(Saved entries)
>>>>>

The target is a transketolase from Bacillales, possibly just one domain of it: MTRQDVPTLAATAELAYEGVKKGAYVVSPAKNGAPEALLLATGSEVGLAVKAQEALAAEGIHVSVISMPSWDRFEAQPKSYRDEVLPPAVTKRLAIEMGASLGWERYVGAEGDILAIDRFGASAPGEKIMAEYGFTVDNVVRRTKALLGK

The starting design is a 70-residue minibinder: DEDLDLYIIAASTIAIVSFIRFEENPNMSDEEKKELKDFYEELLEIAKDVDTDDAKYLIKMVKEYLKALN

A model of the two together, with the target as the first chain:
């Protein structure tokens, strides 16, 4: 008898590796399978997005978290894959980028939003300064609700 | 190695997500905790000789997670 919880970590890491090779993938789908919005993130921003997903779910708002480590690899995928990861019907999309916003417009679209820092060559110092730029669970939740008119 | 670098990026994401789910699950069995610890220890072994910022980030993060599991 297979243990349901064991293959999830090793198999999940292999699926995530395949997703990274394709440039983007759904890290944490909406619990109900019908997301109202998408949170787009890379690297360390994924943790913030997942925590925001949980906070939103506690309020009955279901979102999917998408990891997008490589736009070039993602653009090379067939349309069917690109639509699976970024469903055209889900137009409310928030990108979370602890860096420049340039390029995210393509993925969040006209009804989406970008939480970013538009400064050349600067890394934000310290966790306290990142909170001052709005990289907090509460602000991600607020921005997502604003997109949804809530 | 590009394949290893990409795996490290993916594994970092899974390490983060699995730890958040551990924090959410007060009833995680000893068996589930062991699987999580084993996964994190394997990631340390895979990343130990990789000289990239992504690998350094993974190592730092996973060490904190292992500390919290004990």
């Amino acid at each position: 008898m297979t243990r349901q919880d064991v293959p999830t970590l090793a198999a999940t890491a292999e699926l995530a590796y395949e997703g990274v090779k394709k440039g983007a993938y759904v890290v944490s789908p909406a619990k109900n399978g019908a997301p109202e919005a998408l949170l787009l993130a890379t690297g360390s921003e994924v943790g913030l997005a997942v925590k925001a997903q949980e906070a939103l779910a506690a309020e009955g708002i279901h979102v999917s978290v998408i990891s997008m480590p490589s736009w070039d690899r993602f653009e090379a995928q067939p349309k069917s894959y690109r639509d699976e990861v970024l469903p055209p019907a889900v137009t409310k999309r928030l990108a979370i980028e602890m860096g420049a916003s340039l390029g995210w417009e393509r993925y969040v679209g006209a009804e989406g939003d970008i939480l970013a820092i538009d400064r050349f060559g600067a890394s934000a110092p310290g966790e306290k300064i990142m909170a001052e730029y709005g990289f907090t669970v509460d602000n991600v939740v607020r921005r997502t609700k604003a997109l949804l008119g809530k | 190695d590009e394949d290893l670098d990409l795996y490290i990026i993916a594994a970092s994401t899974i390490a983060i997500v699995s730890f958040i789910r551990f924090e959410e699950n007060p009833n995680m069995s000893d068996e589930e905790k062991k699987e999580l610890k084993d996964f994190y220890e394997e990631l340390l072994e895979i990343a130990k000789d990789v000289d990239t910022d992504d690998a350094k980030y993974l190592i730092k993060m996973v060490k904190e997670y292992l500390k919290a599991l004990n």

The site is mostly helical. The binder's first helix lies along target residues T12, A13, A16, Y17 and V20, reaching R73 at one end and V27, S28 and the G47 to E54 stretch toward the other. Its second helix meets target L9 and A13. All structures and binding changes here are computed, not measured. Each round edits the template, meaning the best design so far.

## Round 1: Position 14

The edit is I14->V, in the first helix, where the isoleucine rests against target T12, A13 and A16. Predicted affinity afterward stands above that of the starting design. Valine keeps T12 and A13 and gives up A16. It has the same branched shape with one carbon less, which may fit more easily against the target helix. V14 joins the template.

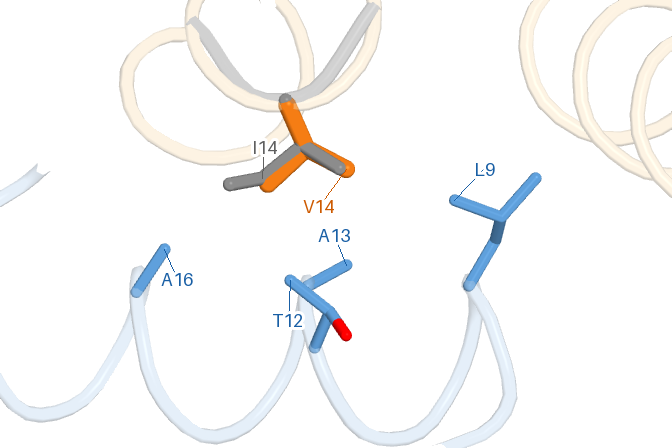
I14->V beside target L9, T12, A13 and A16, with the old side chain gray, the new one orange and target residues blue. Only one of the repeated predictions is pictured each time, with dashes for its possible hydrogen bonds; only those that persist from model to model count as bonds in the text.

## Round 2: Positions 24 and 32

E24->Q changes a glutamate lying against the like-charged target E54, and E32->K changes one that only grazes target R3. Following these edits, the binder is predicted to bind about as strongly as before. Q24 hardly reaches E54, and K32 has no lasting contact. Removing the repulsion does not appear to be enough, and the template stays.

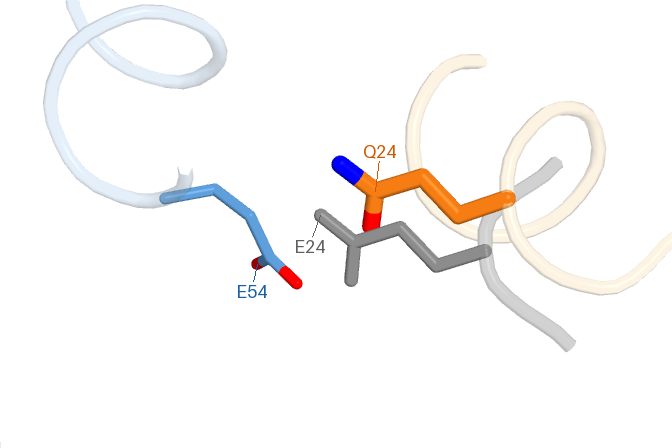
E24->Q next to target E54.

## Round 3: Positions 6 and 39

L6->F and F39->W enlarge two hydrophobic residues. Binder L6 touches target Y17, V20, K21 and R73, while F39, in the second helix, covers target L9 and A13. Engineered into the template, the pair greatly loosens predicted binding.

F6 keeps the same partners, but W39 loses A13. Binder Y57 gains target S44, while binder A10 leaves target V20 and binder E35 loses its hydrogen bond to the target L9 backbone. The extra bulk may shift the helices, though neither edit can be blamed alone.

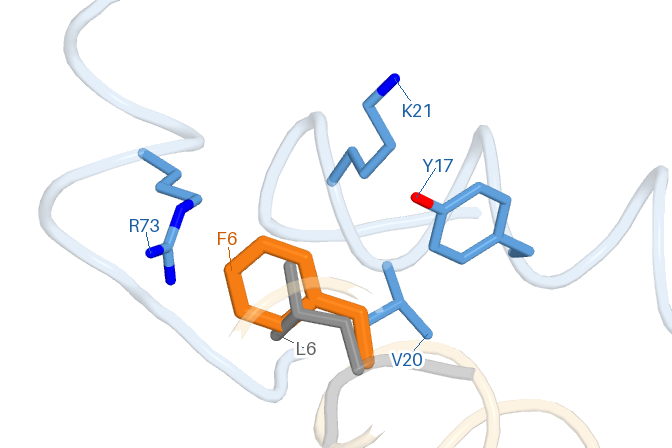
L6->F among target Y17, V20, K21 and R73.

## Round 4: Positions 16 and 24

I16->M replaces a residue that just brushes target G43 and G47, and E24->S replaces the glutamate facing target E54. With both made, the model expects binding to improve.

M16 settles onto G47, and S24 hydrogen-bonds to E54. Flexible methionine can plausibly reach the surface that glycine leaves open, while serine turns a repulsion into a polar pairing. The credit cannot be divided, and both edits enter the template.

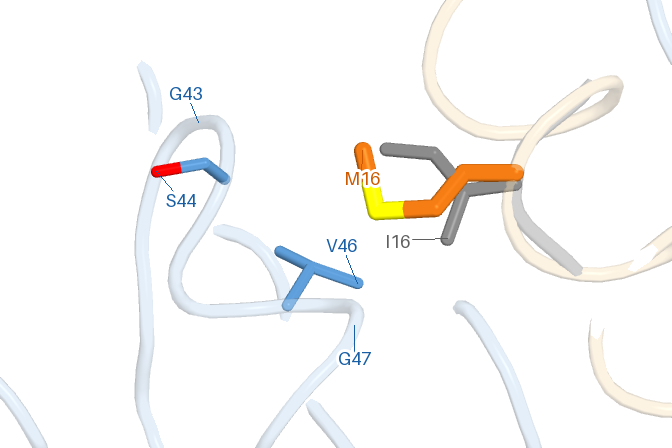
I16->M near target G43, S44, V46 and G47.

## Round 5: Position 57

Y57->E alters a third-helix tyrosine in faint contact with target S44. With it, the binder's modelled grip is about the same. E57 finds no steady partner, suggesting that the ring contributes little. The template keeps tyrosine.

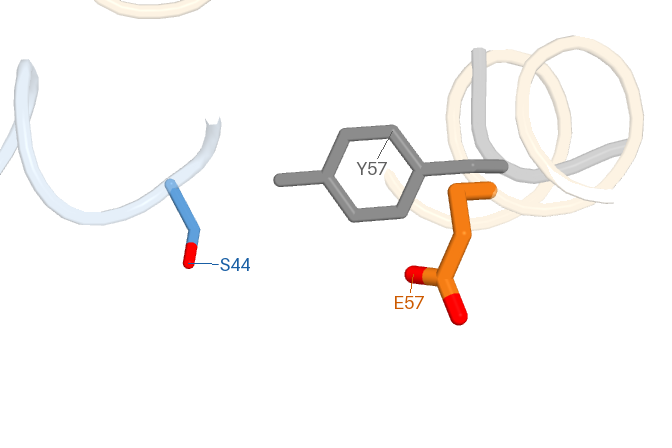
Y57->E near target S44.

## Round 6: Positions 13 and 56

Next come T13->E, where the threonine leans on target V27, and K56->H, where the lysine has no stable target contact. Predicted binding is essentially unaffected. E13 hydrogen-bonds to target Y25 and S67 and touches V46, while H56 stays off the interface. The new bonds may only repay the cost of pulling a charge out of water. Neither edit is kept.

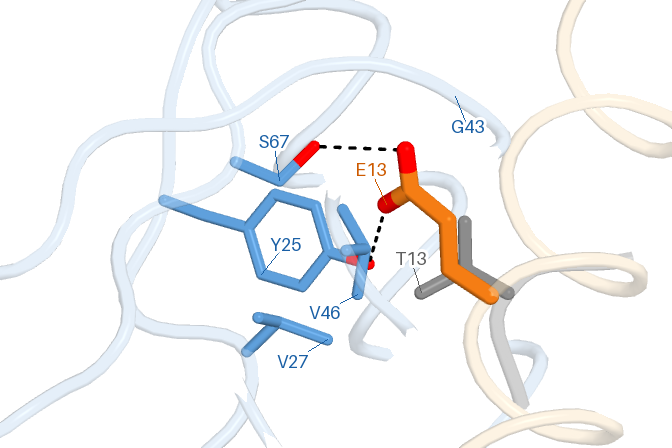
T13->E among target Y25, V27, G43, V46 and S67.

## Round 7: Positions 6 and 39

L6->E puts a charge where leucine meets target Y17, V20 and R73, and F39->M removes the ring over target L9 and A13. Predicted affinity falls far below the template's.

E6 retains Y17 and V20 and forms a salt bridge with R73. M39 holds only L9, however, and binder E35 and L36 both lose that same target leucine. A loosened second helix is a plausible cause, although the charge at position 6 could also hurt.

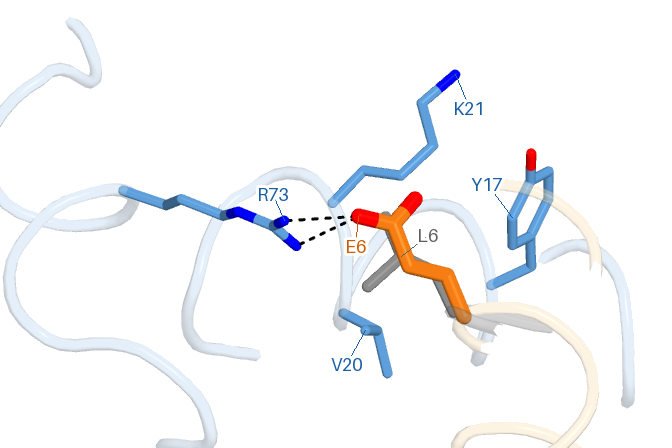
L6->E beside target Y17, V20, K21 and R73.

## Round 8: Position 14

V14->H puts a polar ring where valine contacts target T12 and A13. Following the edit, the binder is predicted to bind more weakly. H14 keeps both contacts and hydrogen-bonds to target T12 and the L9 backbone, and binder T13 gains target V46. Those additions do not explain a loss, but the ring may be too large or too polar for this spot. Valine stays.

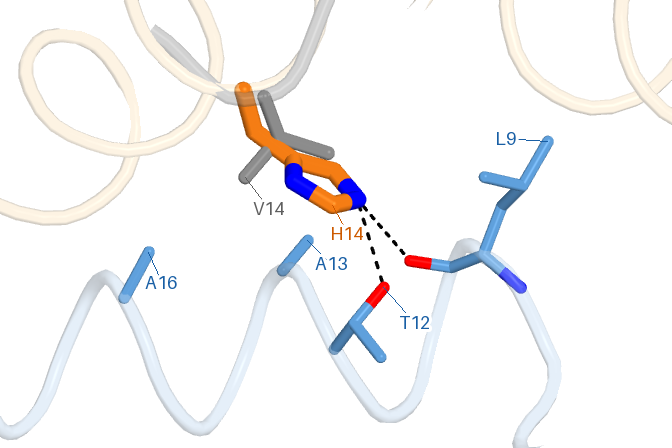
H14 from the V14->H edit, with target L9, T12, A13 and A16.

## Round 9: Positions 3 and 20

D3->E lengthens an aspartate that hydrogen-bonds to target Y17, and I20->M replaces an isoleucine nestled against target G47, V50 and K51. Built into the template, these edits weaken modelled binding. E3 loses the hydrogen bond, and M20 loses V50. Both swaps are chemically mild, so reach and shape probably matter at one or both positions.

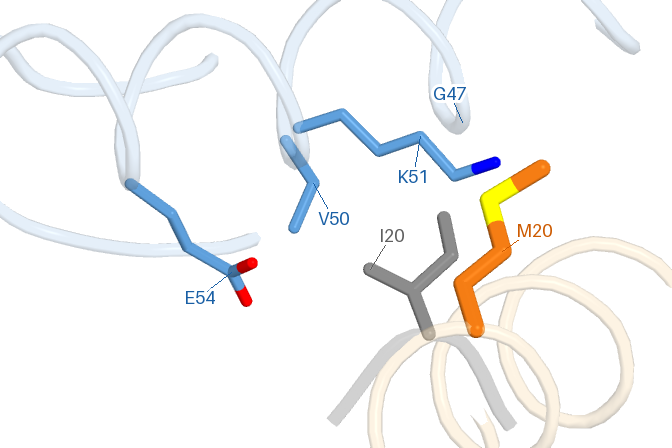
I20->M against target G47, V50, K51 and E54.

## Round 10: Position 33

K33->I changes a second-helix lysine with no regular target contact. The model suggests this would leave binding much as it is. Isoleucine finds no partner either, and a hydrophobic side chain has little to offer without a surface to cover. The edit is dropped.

<<<<<

Task item:
Could you set down, exactly as written, the lines above between the one holding "The site is" and the one holding "## Round 1: Position 14", inclusive, and nothing more?

Solved exercise:
The site is mostly helical. The binder's first helix lies along target residues T12, A13, A16, Y17 and V20, reaching R73 at one end and V27, S28 and the G47 to E54 stretch toward the other. Its second helix meets target L9 and A13. All structures and binding changes here are computed, not measured. Each round edits the template, meaning the best design so far.

## Round 1: Position 14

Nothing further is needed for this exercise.